### Entries provided

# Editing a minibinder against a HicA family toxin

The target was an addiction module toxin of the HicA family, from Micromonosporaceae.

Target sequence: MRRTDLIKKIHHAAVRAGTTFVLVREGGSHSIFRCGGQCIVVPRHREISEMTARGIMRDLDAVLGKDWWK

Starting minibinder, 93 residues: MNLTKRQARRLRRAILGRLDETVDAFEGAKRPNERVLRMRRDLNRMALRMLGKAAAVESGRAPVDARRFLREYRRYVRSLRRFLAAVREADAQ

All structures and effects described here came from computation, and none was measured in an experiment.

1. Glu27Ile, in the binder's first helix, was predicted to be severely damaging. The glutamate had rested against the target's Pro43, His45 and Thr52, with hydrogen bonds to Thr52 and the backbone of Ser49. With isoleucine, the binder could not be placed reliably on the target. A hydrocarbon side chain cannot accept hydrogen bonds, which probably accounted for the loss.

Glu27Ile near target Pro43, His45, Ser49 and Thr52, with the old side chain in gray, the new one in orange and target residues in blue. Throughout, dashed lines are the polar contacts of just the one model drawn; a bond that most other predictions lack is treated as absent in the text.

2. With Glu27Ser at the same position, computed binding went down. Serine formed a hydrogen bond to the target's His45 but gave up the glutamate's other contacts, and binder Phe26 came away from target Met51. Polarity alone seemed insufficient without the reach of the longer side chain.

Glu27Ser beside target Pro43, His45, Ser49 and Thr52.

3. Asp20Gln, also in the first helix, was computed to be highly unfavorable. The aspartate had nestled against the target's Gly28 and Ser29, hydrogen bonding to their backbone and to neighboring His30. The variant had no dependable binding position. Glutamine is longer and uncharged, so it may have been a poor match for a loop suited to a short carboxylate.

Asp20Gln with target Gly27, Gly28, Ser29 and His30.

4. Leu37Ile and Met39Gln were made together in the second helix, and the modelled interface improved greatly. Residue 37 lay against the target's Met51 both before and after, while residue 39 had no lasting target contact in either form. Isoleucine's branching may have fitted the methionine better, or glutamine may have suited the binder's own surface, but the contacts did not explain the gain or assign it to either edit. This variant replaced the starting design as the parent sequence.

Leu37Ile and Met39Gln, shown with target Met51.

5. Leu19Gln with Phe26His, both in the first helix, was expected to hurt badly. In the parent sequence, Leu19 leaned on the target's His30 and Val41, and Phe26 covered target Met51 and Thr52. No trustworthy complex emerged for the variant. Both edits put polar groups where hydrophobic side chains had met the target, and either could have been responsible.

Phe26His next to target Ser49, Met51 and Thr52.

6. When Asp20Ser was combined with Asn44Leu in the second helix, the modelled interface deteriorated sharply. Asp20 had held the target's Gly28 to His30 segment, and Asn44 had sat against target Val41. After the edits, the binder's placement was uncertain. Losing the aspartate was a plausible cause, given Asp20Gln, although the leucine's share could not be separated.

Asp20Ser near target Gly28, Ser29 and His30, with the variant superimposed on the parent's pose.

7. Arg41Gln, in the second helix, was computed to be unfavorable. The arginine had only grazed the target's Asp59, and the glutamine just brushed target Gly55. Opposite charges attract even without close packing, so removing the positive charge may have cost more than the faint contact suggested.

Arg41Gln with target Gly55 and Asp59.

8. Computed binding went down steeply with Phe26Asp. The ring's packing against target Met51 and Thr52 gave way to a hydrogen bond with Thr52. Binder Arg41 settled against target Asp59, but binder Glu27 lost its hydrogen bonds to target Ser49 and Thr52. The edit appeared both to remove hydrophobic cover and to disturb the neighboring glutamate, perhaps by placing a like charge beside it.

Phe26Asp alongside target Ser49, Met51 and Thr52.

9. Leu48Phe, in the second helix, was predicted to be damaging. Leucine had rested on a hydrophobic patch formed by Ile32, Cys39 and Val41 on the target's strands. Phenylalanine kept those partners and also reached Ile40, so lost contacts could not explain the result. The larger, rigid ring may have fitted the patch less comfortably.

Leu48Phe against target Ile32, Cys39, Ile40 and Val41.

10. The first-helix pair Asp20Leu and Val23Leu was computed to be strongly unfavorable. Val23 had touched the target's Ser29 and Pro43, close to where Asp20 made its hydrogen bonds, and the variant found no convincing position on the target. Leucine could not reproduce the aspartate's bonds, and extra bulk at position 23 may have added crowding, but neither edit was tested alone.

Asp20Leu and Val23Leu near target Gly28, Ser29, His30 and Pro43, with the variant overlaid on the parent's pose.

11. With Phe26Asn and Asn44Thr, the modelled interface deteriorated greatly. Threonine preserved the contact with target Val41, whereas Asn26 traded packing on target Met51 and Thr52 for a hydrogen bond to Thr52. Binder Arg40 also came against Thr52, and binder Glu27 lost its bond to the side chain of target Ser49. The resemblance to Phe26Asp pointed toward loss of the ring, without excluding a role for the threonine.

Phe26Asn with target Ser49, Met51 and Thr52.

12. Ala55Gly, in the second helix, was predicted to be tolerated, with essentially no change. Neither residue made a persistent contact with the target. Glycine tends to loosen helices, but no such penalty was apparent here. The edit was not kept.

######

*Work required*
Print only the lines from the top of the data above down to the line holding "Glu27Ser beside target", inclusive.

*Exercise output*
# Editing a minibinder against a HicA family toxin

The target was an addiction module toxin of the HicA family, from Micromonosporaceae.

Target sequence: MRRTDLIKKIHHAAVRAGTTFVLVREGGSHSIFRCGGQCIVVPRHREISEMTARGIMRDLDAVLGKDWWK

Starting minibinder, 93 residues: MNLTKRQARRLRRAILGRLDETVDAFEGAKRPNERVLRMRRDLNRMALRMLGKAAAVESGRAPVDARRFLREYRRYVRSLRRFLAAVREADAQ

All structures and effects described here came from computation, and none was measured in an experiment.

1. Glu27Ile, in the binder's first helix, was predicted to be severely damaging. The glutamate had rested against the target's Pro43, His45 and Thr52, with hydrogen bonds to Thr52 and the backbone of Ser49. With isoleucine, the binder could not be placed reliably on the target. A hydrocarbon side chain cannot accept hydrogen bonds, which probably accounted for the loss.

Glu27Ile near target Pro43, His45, Ser49 and Thr52, with the old side chain in gray, the new one in orange and target residues in blue. Throughout, dashed lines are the polar contacts of just the one model drawn; a bond that most other predictions lack is treated as absent in the text.

2. With Glu27Ser at the same position, computed binding went down. Serine formed a hydrogen bond to the target's His45 but gave up the glutamate's other contacts, and binder Phe26 came away from target Met51. Polarity alone seemed insufficient without the reach of the longer side chain.

Glu27Ser beside target Pro43, His45, Ser49 and Thr52.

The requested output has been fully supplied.